To deepen our understanding of the company's finances, we should study the effect of its depreciation and capital expenditures on the company's bottom line. We can see the effect of these additional factors in TransUnion's free cash flow, which was $388.8 Million as of its most recent annual report. The balance of cash flows represents the capital that is available for re-investment in the business, or for payouts to equity investors as dividends. The company's average cash flow over the last 4 years has been $420.92 Million and they've been growing at an average rate of 0.4%. TRU's weak free cash flow trend shows that it might not be able to sustain its dividend payments, which over the last 12 months has yielded 0.2% to investors. Cutting the dividend can compound a company's problems by causing investors to sell their shares, which further pushes down its stock price.

Another valuation metric for analyzing a stock is its Price to Book (P/B) Ratio, which consists in its share price divided by its book value per share. The book value refers to the present liquidation value of the company, as if it sold all of its assets and paid off all debts). Transunion's P/B ratio is 2.36 -- in other words, the market value of the company exceeds its book value by a factor of more than 2, so the company's assets may be overvalued compared to the average P/B ratio of the Finance sector, which stands at 1.57 as of the first quarter of 2023.

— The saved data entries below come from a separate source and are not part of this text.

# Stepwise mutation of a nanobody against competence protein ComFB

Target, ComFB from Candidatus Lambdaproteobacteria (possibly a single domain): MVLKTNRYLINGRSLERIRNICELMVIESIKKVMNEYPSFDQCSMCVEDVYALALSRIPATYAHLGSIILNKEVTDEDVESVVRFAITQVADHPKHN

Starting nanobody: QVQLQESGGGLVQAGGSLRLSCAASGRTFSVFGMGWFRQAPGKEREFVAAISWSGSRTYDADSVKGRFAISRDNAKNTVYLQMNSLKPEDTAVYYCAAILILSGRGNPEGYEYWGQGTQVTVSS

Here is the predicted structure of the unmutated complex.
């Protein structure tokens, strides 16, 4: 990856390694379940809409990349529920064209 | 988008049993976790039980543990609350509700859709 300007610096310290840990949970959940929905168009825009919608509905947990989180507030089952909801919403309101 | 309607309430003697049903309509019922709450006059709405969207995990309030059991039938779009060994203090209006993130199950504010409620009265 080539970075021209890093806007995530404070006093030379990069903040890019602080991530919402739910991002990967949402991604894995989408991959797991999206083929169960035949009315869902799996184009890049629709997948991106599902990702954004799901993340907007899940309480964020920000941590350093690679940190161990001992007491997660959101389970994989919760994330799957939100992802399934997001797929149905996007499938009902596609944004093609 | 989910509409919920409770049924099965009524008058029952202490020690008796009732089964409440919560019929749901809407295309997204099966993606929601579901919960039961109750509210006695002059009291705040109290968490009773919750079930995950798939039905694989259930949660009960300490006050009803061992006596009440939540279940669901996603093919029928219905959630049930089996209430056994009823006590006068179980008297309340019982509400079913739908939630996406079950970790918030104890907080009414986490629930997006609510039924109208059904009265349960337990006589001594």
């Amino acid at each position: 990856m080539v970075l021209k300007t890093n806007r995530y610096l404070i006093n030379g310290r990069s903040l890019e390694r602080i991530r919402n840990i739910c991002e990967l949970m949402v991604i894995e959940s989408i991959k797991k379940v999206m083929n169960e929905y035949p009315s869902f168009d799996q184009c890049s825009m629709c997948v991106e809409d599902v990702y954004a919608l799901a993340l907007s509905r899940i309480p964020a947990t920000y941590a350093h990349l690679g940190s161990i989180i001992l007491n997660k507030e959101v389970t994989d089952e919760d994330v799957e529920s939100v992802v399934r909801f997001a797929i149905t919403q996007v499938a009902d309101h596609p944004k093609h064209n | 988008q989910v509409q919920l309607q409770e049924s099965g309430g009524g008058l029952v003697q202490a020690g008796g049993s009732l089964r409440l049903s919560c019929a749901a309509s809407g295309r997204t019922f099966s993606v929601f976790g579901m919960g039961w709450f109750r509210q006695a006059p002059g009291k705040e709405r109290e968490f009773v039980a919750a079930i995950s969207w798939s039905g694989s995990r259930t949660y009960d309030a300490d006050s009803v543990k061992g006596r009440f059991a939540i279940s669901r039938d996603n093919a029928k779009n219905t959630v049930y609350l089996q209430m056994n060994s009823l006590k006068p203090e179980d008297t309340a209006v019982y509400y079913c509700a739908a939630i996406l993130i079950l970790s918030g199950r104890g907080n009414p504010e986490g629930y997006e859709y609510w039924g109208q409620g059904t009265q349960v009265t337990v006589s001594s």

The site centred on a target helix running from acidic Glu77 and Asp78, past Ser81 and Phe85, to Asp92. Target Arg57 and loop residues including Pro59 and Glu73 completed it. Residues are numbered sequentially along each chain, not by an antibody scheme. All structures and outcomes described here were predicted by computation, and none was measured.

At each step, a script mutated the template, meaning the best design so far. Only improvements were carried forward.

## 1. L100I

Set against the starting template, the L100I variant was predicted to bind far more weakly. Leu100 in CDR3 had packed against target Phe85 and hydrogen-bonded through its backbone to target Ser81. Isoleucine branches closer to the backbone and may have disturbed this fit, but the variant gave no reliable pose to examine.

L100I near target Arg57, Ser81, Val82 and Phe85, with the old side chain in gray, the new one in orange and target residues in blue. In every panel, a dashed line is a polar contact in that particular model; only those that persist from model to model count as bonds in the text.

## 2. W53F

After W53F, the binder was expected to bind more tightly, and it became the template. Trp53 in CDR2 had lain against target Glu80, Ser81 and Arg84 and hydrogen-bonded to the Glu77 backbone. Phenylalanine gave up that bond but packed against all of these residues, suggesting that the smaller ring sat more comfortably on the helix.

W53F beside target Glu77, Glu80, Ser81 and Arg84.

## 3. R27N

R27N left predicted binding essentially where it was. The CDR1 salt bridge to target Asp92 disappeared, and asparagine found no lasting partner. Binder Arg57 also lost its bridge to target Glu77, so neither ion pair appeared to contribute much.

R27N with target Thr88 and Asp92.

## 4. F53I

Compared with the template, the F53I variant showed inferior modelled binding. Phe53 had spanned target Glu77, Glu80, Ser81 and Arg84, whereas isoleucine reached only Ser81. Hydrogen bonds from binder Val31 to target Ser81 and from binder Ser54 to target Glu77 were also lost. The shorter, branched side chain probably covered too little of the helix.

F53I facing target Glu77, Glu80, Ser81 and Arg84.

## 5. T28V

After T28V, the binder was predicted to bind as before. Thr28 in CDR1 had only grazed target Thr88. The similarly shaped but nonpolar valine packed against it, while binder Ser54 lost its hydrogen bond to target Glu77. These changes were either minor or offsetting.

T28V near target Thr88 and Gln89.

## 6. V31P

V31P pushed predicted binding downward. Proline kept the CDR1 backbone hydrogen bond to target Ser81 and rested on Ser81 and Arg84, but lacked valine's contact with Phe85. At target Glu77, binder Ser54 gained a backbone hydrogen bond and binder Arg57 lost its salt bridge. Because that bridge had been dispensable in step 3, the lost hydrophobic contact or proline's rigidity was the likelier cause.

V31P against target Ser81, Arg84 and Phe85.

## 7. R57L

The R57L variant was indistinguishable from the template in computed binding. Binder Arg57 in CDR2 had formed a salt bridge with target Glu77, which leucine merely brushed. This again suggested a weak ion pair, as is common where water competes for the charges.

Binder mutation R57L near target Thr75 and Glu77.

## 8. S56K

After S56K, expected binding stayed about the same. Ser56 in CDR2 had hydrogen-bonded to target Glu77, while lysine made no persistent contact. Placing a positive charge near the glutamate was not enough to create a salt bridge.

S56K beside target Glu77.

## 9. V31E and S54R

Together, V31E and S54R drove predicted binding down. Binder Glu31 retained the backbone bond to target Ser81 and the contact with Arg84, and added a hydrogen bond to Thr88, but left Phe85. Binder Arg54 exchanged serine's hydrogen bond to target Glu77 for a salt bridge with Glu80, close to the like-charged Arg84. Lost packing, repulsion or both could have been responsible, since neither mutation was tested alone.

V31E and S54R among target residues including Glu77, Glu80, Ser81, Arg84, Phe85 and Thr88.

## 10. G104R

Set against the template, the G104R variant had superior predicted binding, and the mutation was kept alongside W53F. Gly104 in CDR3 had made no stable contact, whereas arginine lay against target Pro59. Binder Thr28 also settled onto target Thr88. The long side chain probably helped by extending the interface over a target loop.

TransUnion is likely overvalued at today's prices because it has a negative P/E ratio, an average P/B ratio, and irregular cash flows with a flat trend. The stock has mixed growth prospects because of its decent operating margins with a stable trend, and a negative PEG ratio. We hope this preliminary analysis will encourage you to do your own research into TRU's fundamental values -- especially their trends over the last few years, which provide the clearest picture of the company's valuation.

The above analysis is intended for educational purposes only and was performed on the basis of publicly available data. It is not to be construed as a recommendation to buy or sell any security. Any buy, sell, or other recommendations mentioned in the article are direct quotations of consensus recommendations from the analysts covering the stock, and do not represent the opinions of Market Inference or its writers. Past performance, accounting data, and inferences about market position and corporate valuation are not reliable indicators of future price movements. Market Inference does not provide financial advice. Investors should conduct their own review and analysis of any company of interest before making an investment decision.